Consumer law and the providing of goods and services



Publish Date: Jun 01, 2012

Any small business owners that have dealings with the public will have to adhere to the provisions of the Australian Consumer Law (the ACL) which is set out in Schedule 2 of the Competition and Consumer Act 2010 (the Act). With the introduction of the ACL, a regime of consumer guarantees have been implemented which deals with title, sale by description, acceptable quality, fitness for disclosed purposes, sale by sample or demonstration model, and consumer guarantees relating to service. For any small business owner who is dealing with the general public, it is vital that a basic understanding of the provisions of the ACL and what the laws entail, is essential to ensure that your customers are being treated fairly and in-line with the laws.

Title to goods

The ACL implies guarantees to title and allows consumers to enjoy quiet possession and freedom from encumbrances. The implied consumer guarantees flows two ways between the seller and the buyer.

First, the seller has an implied consumer guarantee to sell any goods, or the right to sell the goods when an agreement to sell a property arises, while the consumer has the implied guarantee that they will have undisturbed possession, as outlined in s 52 of the ACL which states:

“Guarantee as to undisturbed possession
   (1)  If:

      (a)  a person (the supplier) supplies goods to a consumer; and
      (b)  the supply is not a supply of limited title;

there is a guarantee that the consumer has the right to undisturbed possession of the goods.

   (2) Subsection (1) does not apply to the extent that the consumer's undisturbed possession of the goods may be lawfully disturbed by a person who is entitled to the benefit of any security, charge or encumbrance disclosed to the consumer before the consumer agreed to the supply

   (3) If:
      (a) a person (the supplier) supplies goods to a consumer; and
      (b) the supply is a supply of limited title;

there is a guarantee that the following persons will not disturb the consumer's possession of the goods:
      (c) the supplier;
      (d) if the parties to the contract for the supply intend that the supplier should transfer only such title as another person may have--that other person;

      (e) anyone claiming through or under the supplier or that other person (otherwise than under a security, charge or encumbrance disclosed to the consumer before the consumer agreed to the supply).

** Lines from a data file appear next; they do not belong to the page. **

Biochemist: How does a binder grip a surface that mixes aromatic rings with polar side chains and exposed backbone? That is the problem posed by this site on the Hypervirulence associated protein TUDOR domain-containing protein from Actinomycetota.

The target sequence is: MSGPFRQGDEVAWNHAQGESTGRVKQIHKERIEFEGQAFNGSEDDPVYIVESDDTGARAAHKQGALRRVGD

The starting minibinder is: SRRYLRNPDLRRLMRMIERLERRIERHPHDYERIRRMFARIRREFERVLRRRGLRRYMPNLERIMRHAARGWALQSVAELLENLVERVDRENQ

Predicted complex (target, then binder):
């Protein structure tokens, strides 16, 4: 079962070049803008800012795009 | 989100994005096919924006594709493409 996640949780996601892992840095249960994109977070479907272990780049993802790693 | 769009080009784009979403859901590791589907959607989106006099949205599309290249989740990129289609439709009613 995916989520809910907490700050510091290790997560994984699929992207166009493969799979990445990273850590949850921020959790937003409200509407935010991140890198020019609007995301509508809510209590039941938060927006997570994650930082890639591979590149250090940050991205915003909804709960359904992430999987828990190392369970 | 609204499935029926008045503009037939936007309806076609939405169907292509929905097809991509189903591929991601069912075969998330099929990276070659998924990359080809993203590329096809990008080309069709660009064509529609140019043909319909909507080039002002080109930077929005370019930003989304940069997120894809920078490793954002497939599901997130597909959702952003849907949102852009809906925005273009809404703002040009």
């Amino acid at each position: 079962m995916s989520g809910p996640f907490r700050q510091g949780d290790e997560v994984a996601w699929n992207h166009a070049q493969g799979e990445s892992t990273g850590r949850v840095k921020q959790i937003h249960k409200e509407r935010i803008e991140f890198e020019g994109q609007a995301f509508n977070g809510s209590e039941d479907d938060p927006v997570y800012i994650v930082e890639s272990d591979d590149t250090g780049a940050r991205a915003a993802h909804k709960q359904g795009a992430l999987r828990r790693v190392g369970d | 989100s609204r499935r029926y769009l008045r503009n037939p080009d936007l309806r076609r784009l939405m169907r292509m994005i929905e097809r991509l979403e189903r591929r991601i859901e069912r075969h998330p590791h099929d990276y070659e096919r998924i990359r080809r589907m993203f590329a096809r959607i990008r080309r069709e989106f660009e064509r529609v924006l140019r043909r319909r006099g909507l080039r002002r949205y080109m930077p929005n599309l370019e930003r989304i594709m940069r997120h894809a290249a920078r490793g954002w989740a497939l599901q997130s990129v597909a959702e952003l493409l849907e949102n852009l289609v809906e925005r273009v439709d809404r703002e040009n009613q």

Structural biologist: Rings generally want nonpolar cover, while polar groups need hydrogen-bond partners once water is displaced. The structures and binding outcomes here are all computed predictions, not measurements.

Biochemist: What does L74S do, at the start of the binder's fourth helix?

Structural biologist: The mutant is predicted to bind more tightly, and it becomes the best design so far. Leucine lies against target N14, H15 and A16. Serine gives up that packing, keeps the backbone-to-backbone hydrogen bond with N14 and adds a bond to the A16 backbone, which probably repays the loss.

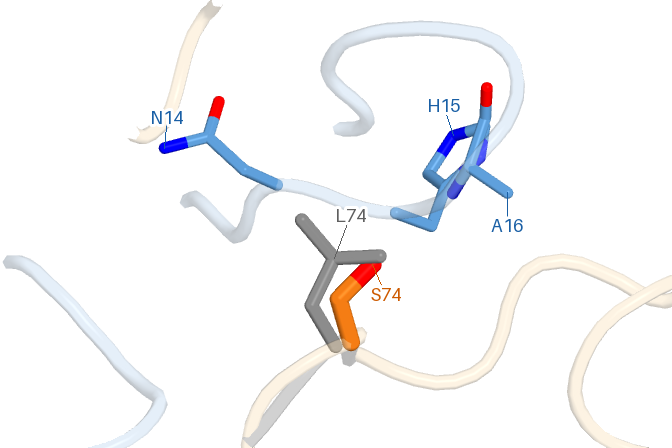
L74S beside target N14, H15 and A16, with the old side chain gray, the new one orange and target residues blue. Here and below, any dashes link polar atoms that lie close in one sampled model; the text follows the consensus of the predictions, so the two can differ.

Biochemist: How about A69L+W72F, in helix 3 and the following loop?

      (4) This section applies to a supply by way of hire or lease only for the period of the hire or lease.”

Additionally, there is also an implied guarantee in s 53 of the ACL that goods are free from an undisclosed charge or encumbrance.

Goods sold must meet the description

It may seem obvious that when a person purchases anything that the description of the goods being sold, will match with the actual expectations of the customer as articulated in s 56 of the ACL. However, it should be emphasised that the section is concerned with only the identity of the goods rather than quality.

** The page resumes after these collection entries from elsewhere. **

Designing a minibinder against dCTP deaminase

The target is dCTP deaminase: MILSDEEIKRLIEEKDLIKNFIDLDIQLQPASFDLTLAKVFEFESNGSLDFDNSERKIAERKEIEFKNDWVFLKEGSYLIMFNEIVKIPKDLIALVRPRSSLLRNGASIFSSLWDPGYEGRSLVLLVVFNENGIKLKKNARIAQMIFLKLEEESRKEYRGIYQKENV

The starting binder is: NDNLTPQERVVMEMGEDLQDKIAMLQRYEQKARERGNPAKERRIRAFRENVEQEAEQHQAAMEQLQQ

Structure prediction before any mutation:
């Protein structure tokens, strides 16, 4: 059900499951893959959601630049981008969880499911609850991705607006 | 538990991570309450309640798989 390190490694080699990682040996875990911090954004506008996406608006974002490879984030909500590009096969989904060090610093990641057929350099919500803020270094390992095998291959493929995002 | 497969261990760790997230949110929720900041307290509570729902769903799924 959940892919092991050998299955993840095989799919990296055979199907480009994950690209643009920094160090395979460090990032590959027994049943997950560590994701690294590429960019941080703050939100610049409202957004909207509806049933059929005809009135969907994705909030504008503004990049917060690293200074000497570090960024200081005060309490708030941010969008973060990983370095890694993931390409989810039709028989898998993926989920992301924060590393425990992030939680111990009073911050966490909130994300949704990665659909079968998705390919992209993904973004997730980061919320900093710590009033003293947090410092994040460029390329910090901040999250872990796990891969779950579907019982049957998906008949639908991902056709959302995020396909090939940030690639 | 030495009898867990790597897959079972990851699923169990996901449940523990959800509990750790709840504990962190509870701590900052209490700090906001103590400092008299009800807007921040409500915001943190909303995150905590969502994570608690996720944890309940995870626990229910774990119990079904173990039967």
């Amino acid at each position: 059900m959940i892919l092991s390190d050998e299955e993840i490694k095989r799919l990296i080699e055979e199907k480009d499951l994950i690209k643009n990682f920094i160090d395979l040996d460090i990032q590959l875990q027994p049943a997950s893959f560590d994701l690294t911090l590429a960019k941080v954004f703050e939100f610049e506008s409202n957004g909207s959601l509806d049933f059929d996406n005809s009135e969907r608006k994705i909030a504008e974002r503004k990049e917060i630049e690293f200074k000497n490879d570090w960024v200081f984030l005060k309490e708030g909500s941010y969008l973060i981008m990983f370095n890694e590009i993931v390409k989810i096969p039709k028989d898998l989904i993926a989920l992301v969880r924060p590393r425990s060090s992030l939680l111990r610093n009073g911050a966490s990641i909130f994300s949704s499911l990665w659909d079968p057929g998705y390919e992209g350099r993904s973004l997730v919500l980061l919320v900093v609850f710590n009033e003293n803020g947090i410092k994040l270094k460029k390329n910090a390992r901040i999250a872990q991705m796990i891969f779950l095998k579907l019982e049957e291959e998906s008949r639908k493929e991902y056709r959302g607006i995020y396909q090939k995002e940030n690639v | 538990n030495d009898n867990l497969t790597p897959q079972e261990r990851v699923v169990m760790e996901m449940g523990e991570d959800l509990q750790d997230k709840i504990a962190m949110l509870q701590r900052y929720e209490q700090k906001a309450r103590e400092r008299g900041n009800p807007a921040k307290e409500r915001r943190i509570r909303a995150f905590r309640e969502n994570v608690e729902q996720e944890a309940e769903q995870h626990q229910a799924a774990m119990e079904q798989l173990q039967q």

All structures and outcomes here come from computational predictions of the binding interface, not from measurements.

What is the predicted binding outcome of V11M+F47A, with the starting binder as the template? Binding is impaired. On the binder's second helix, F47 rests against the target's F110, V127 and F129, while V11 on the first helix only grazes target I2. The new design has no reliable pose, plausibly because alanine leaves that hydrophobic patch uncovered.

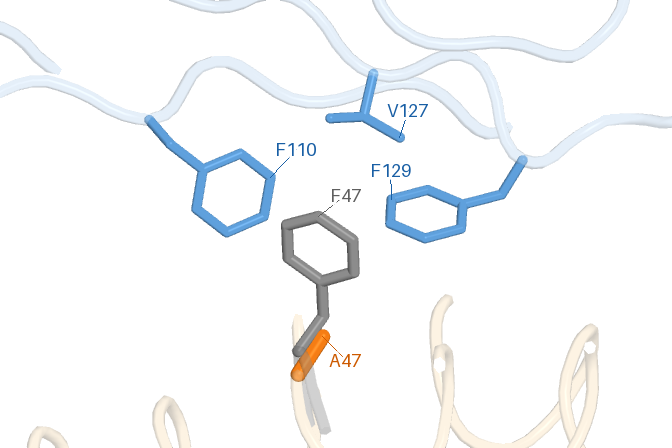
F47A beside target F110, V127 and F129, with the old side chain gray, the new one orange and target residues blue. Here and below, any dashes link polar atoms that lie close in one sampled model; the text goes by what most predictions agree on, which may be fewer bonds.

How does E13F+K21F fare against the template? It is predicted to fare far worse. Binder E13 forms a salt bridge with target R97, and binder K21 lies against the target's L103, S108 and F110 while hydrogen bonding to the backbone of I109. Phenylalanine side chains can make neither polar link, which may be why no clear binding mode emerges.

In order for the section to operate, the following three conditions must be met:

  • there must be a contract for a sale of goods by description: this requirement is strictly interpreted and Australian case law has stated that it does not matter if the buyer has seen and examined the goods in question – the only requirement is that the goods align with the description (Beale v Taylor [1967] 1 WLR 1193);
  • words of description must be used: (per Elder Smith Goldsborough Mort Ltd v McBride [1976] 2 NSWLR 631); and
  • the goods must be in compliance with the description: (per Varley v Whipp [1900] 1 QB f13).

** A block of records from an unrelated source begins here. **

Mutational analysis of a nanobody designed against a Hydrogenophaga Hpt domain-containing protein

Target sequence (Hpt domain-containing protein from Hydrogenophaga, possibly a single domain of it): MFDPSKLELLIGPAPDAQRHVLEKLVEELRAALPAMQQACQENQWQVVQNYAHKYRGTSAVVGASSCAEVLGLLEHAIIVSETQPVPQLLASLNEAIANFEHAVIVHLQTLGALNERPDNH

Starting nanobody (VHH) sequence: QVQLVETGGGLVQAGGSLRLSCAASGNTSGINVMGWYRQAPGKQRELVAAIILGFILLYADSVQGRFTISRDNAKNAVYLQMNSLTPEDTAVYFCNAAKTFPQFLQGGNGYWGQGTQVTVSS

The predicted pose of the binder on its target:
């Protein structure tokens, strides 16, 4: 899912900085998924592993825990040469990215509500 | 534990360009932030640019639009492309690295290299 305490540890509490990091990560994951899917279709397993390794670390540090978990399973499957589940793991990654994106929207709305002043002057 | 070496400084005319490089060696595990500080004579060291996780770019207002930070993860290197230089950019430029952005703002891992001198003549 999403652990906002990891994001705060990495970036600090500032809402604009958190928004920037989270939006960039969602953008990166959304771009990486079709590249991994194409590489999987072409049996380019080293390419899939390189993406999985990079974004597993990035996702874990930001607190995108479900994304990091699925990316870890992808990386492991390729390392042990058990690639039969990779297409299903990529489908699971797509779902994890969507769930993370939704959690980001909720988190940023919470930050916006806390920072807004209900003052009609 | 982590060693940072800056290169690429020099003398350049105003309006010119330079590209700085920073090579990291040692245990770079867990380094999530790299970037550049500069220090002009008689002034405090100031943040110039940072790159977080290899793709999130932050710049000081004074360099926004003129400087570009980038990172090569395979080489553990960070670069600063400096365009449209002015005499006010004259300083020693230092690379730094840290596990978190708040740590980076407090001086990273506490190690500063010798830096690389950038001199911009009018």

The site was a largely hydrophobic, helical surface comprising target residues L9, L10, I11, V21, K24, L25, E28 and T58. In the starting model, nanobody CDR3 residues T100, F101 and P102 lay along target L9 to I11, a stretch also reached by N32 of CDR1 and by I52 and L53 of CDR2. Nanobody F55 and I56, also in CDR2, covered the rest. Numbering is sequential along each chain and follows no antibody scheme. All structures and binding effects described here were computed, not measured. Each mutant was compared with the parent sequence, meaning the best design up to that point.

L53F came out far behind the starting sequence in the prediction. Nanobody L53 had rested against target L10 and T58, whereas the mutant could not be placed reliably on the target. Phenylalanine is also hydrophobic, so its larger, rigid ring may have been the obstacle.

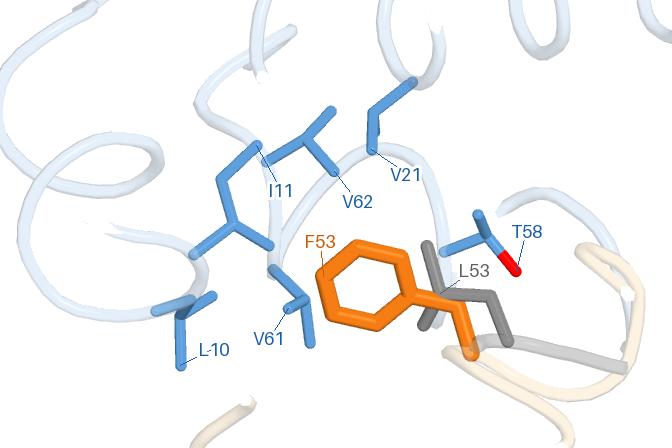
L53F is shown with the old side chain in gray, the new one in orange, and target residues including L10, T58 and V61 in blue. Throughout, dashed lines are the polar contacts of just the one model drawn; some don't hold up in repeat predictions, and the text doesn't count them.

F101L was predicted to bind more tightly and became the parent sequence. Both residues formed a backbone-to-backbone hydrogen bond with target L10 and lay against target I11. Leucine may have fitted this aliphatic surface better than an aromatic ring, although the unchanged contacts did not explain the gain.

Both the seller and manufacturer must fulfil the requirement that goods sold must match the description in their course of business. However, manufacturers may escape the obligation once the goods are out of their control.

Goods must be of acceptable quality

Under the implied provisions of the ACL, goods sold to the public are to be of acceptable quality, but on the proviso that the consumer has had a chance to examine the goods in question (per Thornett & Fehr v Beers & Son [1919] 1 KB 486).

Acceptable quality essentially means that the goods must be reasonably fit for all of the purposes which that type of good is purchased in reference to the price, and the nature of the goods. Additionally, the goods must also be in merchantable quality for a reasonable time period after purchase.

The ACL extends the liability to both the manufacturer and seller, however, the manufacturer will no longer be liable for the goods if it has become unmerchantable after it has left their control, or after 10 years.

Goods must be fit for disclosed purpose

Section 55 of the ACL implies that all goods sold will be reasonably fit for their disclosed purpose where:

  • the seller is aware of the particular purpose in which the goods are required by the buyer; and
  • the buyer shows reliance on the skill and judgment of the seller.

Goods sold which are by sample or demonstration model

When goods are sold by reference to a sample, the ACL implies that every contract for sale shall correspond with the sample or demonstration model, with the obligation extending to both the seller and manufacturer. In order for the s 57 provisions to operate, only one of the following three conditions needs to be breached:

  • the bulk shall correspond with the sample in quality;
  • the buyer shall have a reasonable opportunity of comparing the bulk with the sample;
  • the goods must be free from any defect which would not be apparent on a reasonable examination of the sample.

Consumer guarantees and services

The ACL under ss 60 and 62 provides that that services provided will be fit for any disclosed purposes and that delivery will be within a reasonable time period.